*** Begin section ***

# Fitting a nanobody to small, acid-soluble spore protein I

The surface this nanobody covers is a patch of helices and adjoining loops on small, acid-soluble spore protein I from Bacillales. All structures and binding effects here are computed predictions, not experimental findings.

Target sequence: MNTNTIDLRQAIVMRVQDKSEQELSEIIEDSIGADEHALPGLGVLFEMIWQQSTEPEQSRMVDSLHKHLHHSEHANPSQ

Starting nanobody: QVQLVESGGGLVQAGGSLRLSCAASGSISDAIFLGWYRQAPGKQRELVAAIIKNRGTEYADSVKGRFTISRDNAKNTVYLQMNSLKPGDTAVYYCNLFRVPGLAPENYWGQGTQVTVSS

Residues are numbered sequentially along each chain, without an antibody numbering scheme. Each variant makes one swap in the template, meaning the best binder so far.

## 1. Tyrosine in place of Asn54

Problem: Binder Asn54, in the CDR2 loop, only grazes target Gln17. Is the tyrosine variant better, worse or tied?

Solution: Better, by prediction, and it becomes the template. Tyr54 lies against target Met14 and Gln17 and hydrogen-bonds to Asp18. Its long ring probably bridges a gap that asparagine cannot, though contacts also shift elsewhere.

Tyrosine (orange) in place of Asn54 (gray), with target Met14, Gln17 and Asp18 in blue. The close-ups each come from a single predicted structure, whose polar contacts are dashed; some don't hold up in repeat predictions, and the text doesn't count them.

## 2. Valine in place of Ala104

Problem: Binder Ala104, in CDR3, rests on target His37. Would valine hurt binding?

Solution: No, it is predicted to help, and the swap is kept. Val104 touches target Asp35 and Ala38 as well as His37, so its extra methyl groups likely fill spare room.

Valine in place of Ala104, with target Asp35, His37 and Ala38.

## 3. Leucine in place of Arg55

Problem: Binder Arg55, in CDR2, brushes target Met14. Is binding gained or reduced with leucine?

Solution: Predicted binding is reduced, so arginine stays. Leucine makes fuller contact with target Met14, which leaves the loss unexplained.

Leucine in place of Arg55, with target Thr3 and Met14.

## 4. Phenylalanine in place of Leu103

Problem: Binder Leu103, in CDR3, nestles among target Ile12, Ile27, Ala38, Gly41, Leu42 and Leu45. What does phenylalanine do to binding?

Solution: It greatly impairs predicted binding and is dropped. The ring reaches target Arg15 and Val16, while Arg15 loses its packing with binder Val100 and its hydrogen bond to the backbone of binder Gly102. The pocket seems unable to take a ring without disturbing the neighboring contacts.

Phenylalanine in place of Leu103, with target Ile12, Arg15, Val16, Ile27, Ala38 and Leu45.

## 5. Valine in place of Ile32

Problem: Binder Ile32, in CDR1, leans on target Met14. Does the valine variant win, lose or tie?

*** End section ***
*** Begin section ***

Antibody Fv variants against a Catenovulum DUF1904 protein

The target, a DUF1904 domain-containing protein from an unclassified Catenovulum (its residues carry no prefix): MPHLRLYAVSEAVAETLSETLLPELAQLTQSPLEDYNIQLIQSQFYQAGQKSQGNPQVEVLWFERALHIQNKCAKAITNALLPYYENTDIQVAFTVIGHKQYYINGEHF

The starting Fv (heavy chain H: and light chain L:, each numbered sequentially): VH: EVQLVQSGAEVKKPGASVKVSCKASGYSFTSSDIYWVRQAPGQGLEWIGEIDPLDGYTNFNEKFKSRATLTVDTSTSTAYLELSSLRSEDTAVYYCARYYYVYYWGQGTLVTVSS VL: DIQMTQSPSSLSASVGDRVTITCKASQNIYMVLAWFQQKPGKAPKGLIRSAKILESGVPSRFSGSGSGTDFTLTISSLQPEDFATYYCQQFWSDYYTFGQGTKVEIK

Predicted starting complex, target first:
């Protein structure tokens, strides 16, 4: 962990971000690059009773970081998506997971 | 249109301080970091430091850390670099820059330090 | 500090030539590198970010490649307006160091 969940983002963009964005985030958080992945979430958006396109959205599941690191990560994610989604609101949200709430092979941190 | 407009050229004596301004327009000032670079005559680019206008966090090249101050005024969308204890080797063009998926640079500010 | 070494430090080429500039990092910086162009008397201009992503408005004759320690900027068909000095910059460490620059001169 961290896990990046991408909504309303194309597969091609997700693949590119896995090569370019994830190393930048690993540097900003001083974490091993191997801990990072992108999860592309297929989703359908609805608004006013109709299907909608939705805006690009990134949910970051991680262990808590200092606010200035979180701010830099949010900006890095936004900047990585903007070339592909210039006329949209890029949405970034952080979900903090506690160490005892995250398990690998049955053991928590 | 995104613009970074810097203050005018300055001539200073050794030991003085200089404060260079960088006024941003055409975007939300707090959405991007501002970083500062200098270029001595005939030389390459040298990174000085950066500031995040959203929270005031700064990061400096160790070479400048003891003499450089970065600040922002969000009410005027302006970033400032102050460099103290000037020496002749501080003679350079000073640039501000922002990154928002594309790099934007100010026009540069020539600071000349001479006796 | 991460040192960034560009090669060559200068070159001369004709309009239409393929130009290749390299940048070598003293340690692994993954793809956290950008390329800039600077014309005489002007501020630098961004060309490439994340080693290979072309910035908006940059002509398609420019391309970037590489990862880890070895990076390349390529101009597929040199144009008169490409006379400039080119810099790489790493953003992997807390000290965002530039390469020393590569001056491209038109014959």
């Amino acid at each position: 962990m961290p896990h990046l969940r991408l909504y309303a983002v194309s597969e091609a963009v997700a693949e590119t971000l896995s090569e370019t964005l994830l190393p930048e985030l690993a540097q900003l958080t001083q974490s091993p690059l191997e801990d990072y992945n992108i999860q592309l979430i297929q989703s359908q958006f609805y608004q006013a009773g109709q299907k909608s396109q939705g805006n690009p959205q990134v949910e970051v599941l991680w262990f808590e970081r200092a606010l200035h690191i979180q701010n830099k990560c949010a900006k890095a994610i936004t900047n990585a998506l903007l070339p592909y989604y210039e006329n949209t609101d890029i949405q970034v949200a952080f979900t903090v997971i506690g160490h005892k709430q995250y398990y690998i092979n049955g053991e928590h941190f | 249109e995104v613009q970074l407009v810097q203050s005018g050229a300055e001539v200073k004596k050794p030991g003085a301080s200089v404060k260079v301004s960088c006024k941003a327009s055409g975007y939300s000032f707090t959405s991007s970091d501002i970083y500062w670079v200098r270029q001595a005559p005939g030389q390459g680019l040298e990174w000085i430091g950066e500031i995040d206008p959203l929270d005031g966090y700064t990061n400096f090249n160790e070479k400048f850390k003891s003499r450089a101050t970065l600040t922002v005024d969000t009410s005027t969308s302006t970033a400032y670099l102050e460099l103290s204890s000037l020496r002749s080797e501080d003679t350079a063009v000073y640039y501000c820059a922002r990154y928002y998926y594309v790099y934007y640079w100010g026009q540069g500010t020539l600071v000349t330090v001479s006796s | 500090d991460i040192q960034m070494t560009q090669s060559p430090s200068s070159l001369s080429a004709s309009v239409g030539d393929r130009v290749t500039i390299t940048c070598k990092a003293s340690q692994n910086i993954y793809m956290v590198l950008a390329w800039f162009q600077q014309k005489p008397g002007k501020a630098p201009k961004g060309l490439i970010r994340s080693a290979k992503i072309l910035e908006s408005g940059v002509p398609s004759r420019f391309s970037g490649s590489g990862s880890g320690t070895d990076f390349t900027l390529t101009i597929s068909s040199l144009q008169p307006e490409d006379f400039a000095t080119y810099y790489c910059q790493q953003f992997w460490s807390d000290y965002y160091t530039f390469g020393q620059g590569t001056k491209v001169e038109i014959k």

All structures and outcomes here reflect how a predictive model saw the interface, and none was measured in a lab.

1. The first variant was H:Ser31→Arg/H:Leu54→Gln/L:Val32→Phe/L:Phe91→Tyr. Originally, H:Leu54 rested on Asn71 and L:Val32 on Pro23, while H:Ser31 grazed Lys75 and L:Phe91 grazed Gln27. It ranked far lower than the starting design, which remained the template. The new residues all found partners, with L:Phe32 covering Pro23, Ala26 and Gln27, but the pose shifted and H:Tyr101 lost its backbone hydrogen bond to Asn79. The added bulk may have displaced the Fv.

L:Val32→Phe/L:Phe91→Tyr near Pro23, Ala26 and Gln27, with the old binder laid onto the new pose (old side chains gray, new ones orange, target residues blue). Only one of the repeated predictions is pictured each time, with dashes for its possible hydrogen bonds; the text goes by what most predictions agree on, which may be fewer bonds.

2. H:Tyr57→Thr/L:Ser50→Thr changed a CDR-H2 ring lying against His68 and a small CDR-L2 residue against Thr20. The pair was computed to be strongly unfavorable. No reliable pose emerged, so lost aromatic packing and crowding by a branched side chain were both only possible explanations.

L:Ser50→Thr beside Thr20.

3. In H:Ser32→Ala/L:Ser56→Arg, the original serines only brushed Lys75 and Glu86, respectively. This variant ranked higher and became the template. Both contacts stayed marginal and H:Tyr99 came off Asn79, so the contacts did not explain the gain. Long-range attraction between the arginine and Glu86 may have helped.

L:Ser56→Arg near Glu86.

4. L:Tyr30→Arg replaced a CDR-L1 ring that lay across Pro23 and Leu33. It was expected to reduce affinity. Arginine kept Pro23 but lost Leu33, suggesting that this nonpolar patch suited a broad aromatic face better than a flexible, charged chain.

*** End section ***

TASK OBJECTIVE → Write down again, exactly as given, only the lines above that fall from the line with "## 4. Phenylalanine in place of Leu103" to the line with "Problem: Binder Leu103, in", inclusive.

ANSWER BOX →
## 4. Phenylalanine in place of Leu103

Problem: Binder Leu103, in CDR3, nestles among target Ile12, Ile27, Ala38, Gly41, Leu42 and Leu45. What does phenylalanine do to binding?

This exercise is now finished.